Exercise objective> Every line of the data that includes "predictions" should be copied out.

Exercise data>
☆ ☆ ☆ ☆ ☆ ☆ ☆
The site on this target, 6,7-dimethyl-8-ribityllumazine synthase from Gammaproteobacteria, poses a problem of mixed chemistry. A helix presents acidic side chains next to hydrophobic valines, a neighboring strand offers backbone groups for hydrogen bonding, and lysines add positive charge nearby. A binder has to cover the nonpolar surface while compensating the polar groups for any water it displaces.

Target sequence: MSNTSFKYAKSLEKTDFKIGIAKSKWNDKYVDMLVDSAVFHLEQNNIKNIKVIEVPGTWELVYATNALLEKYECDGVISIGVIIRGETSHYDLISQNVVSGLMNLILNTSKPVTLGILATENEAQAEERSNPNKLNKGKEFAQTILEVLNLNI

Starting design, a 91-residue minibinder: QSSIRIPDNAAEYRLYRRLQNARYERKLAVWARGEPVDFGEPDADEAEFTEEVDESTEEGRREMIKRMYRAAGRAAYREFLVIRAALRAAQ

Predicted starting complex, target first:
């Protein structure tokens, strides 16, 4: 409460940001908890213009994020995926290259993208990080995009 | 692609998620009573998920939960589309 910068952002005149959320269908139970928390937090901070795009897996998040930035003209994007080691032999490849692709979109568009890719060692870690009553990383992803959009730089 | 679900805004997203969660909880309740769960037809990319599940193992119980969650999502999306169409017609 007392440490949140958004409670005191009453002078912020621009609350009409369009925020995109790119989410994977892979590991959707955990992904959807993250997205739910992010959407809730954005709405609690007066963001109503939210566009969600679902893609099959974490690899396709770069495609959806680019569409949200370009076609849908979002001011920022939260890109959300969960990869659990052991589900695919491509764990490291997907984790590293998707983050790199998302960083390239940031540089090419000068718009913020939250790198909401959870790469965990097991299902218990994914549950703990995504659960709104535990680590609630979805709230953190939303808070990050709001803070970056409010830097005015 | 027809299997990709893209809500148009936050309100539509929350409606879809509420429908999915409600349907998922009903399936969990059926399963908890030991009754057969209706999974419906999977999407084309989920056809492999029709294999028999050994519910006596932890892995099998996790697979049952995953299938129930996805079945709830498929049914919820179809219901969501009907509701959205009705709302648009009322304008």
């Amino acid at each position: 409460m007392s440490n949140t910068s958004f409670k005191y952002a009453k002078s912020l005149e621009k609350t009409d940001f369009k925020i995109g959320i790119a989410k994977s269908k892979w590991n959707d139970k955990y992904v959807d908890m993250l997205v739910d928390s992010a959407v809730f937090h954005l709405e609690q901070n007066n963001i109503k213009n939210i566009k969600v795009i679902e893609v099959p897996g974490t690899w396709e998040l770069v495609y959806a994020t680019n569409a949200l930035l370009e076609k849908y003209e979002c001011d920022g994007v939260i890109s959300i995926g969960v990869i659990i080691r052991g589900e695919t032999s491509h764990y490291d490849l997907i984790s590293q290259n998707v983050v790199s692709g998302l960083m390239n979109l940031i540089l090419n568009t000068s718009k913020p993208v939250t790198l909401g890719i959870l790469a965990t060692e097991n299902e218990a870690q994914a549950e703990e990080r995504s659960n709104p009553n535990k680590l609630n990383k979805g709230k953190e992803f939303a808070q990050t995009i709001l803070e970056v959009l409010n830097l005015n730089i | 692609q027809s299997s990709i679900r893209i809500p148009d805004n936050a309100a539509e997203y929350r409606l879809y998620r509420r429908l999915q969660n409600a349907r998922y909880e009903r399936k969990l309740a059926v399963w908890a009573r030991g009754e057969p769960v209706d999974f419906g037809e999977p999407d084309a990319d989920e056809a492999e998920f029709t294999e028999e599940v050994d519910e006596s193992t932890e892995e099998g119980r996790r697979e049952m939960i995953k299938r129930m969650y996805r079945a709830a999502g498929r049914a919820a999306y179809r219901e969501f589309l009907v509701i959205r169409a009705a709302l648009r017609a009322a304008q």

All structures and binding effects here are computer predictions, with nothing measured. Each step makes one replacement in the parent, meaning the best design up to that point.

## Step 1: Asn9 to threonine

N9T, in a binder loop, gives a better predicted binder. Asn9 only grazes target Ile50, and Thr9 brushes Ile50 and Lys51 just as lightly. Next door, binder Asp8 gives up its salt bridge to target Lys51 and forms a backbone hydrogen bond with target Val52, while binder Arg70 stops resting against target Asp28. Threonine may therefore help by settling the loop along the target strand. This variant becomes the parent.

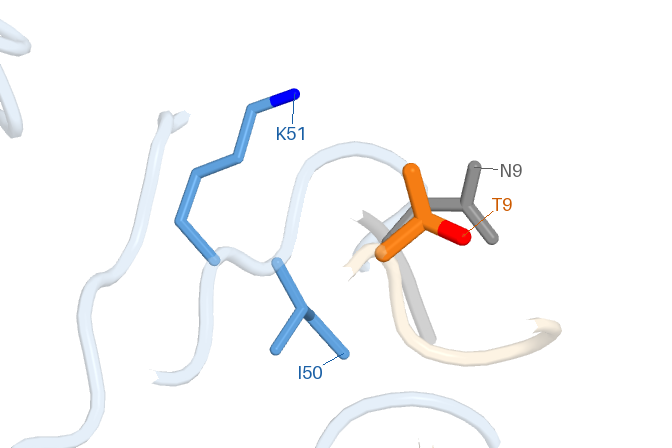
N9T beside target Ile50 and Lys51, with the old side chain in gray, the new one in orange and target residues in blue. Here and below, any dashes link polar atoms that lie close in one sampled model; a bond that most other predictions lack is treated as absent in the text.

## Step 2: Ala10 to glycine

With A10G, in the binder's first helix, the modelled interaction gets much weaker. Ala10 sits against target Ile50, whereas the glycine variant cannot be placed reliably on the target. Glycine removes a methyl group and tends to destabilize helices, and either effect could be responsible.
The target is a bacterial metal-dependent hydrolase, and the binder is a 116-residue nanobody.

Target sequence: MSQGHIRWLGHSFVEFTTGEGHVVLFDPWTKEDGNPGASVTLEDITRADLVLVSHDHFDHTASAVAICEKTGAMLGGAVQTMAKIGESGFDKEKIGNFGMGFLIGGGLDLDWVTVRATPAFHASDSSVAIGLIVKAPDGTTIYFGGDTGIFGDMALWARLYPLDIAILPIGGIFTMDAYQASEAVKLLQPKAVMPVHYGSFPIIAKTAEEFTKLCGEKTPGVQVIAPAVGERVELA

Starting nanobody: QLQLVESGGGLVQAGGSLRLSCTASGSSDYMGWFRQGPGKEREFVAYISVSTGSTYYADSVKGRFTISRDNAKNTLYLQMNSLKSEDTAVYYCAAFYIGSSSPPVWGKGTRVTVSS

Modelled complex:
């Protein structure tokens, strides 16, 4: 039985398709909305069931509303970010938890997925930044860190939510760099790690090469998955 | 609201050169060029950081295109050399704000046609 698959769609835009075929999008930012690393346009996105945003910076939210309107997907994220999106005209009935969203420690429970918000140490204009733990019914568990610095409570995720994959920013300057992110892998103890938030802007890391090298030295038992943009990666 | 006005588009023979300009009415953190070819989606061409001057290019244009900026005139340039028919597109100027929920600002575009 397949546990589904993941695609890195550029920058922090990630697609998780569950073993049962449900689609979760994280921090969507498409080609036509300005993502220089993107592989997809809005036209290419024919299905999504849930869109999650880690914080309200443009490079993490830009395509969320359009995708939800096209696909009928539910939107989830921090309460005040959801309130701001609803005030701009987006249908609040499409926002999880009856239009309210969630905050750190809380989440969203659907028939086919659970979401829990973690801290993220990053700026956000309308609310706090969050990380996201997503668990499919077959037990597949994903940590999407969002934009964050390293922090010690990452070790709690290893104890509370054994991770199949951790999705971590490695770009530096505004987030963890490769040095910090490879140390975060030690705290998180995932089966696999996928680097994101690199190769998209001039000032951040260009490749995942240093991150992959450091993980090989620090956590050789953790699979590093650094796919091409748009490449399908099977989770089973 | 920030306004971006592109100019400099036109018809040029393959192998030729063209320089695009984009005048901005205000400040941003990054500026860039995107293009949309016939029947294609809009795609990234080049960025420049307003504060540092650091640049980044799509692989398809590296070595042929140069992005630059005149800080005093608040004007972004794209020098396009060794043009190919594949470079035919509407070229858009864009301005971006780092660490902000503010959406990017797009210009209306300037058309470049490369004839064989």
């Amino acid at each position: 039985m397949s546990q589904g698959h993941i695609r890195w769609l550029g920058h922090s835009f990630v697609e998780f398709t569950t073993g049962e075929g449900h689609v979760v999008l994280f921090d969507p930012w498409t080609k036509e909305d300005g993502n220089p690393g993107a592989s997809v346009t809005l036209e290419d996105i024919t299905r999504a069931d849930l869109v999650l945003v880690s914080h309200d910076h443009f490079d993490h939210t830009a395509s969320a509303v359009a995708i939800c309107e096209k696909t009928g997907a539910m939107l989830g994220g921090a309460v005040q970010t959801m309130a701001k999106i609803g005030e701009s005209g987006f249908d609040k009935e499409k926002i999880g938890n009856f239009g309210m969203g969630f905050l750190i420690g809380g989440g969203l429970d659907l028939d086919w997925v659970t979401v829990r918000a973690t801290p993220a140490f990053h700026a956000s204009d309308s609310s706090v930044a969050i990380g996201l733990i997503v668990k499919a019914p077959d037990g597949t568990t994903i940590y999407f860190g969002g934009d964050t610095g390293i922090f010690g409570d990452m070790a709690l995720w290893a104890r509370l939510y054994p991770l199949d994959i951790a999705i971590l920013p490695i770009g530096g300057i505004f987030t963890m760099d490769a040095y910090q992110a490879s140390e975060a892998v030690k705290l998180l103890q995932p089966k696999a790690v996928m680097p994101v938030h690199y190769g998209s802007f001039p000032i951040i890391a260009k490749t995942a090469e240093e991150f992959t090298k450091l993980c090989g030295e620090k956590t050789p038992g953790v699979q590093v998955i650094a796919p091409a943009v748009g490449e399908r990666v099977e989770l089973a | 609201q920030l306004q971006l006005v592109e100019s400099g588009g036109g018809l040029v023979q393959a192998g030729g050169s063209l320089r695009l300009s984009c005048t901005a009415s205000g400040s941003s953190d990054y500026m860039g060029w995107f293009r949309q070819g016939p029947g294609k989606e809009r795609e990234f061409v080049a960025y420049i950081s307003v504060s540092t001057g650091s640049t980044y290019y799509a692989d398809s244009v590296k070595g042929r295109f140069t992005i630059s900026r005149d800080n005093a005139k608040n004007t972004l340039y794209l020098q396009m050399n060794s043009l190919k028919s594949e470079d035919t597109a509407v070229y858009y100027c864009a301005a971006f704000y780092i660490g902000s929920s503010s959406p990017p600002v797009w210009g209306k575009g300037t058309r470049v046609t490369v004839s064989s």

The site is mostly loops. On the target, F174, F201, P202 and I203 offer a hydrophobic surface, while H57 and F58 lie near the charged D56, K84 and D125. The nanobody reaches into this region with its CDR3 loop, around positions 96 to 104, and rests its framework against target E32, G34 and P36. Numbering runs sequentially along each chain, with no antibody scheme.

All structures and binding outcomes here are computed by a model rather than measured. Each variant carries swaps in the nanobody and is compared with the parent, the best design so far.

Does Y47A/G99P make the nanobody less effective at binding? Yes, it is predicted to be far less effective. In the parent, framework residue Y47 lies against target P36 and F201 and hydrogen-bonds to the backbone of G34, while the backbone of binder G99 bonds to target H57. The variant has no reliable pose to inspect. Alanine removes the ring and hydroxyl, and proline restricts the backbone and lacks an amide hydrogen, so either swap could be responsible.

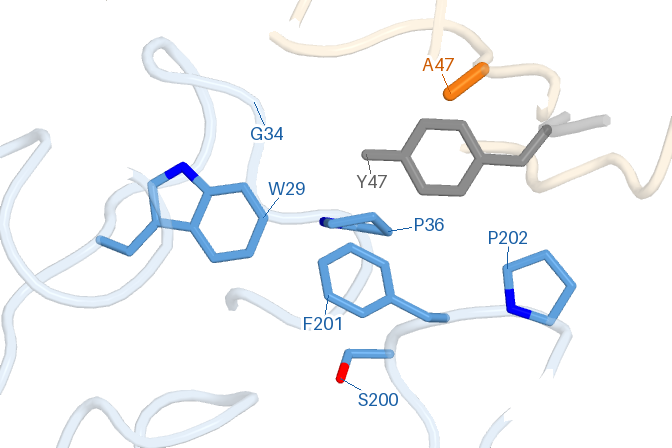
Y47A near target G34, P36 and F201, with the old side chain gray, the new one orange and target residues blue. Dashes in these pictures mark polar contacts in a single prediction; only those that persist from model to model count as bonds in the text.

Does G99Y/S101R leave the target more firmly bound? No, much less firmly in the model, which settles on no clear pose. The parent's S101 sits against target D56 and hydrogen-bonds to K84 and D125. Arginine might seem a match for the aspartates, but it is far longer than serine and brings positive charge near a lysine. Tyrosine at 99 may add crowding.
☆ ☆ ☆ ☆ ☆ ☆ ☆
Task answer>
All structures and binding effects here are computer predictions, with nothing measured. Each step makes one replacement in the parent, meaning the best design up to that point.
N9T beside target Ile50 and Lys51, with the old side chain in gray, the new one in orange and target residues in blue. Here and below, any dashes link polar atoms that lie close in one sampled model; a bond that most other predictions lack is treated as absent in the text.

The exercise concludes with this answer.